Officers from the Brazilian Labour Ministry and the federal police
raided a sugar cane plantation used in the production of ethanol fuel
in the northern state of Para. Reports said it was the largest such
operation since the so-called razzia system - a fresh commitment by
the government to root out slavery - was introduced in 1995.
The company operating the estate in the town of Ulianopolis, 250
kilometres south of state capital Belem, produces some 40 million
litres of ethanol per year, reports said.
The Brazilian Labour Ministry has also paid out a total of 1.8
million real (940,000 dollars) to the affected workers as
compensation since the raid, which took place some time in late June-
early July.
The men and women freed were held in overcrowded warehouses in the
rainforest.

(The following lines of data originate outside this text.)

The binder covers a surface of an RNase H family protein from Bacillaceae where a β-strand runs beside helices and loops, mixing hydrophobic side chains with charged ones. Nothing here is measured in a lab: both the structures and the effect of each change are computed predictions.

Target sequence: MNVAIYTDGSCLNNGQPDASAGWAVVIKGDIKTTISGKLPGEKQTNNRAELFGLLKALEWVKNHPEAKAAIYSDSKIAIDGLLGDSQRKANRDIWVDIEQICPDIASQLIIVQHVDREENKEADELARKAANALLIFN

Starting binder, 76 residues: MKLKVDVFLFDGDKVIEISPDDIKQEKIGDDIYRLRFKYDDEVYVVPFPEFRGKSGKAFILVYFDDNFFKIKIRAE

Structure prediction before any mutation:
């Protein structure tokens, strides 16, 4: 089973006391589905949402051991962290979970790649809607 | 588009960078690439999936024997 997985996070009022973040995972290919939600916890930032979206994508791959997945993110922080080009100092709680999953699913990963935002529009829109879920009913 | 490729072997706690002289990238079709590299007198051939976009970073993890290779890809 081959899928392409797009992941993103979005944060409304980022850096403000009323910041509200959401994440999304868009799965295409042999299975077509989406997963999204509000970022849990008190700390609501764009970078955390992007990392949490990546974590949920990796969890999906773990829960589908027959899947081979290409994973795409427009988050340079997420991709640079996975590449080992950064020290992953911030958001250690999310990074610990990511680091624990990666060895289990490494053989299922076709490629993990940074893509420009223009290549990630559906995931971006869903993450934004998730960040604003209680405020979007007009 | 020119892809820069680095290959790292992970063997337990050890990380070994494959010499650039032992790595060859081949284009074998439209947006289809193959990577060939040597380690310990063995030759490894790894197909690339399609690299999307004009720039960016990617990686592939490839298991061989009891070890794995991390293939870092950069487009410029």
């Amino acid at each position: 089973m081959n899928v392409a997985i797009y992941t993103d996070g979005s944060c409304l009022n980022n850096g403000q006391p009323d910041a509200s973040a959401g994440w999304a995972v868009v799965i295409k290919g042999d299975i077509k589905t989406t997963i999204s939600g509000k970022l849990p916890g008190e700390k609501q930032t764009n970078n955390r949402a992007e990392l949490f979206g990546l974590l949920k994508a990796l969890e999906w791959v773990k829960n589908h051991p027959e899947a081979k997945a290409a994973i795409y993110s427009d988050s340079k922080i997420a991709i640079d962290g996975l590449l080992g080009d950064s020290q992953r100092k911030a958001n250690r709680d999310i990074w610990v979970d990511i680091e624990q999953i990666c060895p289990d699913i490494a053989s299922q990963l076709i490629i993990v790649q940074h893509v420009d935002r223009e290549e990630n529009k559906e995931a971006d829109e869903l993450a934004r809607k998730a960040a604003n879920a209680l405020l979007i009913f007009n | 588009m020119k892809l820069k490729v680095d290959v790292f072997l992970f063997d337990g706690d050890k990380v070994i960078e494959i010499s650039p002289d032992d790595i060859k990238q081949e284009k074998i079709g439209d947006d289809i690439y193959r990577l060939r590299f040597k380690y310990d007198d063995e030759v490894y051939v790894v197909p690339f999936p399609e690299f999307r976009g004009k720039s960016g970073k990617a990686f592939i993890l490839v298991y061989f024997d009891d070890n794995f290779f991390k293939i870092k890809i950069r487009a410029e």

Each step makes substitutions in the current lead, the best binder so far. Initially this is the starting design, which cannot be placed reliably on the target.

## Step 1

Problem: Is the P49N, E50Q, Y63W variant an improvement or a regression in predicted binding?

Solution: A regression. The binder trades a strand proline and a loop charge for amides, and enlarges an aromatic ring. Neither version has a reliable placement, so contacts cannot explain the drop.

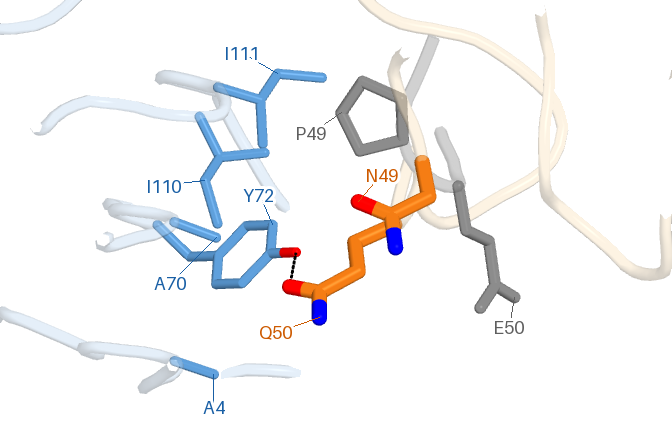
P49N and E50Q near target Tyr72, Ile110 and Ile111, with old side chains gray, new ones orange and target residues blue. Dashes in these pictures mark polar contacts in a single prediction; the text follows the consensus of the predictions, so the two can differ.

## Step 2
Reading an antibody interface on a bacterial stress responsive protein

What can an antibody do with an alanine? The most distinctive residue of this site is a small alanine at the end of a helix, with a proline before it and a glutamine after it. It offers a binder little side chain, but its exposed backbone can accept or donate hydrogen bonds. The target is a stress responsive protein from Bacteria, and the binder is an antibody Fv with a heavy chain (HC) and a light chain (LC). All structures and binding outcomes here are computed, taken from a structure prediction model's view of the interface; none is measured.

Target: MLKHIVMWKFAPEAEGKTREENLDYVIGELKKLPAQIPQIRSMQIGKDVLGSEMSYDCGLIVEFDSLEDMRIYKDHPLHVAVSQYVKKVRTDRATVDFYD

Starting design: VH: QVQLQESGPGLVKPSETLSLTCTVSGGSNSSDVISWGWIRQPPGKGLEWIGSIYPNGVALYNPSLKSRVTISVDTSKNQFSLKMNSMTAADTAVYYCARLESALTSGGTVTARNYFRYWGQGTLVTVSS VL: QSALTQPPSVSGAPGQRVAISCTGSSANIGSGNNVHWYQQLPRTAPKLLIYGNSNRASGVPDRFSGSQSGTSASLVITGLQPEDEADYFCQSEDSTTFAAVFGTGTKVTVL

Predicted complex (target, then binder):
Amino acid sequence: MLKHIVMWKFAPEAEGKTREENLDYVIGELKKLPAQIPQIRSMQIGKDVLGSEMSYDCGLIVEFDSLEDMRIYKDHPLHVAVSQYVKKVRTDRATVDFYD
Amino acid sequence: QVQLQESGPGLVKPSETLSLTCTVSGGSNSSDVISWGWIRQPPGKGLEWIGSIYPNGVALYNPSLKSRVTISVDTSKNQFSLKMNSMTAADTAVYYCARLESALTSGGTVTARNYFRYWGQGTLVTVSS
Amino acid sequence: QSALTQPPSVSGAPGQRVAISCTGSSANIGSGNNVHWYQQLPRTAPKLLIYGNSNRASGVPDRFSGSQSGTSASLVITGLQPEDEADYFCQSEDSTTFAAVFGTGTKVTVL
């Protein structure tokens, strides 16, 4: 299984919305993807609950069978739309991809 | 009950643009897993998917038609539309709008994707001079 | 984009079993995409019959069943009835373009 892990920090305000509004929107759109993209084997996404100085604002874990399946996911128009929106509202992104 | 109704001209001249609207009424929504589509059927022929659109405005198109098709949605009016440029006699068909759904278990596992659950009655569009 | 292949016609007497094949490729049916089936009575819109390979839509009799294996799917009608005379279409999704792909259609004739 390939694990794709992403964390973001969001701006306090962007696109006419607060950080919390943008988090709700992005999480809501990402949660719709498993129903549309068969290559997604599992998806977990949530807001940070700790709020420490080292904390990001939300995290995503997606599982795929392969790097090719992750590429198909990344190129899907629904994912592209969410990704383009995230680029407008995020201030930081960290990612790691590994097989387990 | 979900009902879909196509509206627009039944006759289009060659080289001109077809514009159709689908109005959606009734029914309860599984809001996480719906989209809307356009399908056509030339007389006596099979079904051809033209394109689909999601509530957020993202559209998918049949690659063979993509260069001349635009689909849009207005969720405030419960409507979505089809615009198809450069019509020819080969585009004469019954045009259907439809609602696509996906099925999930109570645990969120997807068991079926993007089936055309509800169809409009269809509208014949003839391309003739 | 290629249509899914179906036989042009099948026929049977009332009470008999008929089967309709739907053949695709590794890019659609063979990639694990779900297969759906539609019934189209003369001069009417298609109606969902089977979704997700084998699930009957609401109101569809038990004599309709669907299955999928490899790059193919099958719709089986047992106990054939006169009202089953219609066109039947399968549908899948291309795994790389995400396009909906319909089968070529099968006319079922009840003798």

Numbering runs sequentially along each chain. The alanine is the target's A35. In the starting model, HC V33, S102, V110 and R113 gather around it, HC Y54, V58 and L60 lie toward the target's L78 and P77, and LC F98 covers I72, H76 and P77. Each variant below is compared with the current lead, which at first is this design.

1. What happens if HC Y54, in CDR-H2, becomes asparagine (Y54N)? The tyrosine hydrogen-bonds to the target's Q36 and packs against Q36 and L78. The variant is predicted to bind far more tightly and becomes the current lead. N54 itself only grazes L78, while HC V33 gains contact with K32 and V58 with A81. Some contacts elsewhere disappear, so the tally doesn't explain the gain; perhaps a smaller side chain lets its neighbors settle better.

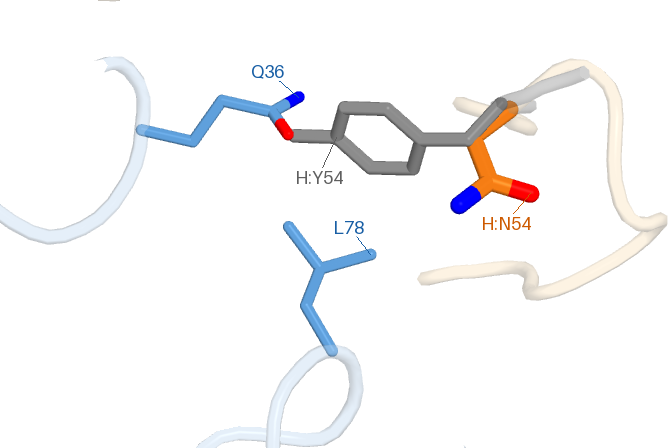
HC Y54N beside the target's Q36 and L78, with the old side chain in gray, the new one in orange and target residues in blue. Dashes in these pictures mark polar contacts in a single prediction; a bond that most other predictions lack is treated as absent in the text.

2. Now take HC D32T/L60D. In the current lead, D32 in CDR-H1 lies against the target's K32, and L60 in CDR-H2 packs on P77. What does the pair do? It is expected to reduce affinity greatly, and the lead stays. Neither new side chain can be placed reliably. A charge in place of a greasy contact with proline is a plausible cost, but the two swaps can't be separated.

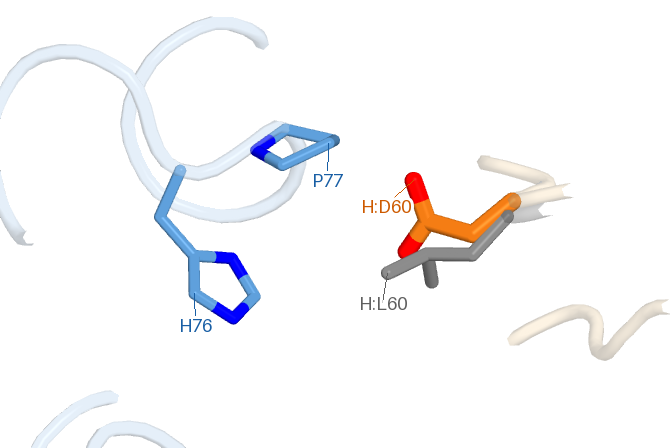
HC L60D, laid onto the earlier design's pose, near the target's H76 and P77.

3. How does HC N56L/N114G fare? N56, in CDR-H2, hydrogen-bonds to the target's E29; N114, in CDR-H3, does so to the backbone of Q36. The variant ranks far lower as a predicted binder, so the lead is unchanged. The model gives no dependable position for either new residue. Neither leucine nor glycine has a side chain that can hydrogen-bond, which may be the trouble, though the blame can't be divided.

The estate owner used a method frequent in Brazil - he
sold the workers clothes, work equipment, food and medicine at prices
well above their market value, so that they were ever more in debt
and ultimately became entirely dependent on their master.
The available drinking water was dirty and tasted like rust, the
Labour Ministry said. There were no sanitation facilities in the
plantation, and the working day went from 4 am to 5:30 pm.
In 2006, 3,308 men, women and children were freed from slave-like
working conditions throughout Brazil.
The International Labour Organization (ILO) estimates that 25,000-
40,000 people are subjected to such forced labour in Brazil, where
slavery was officially abolished in 1888.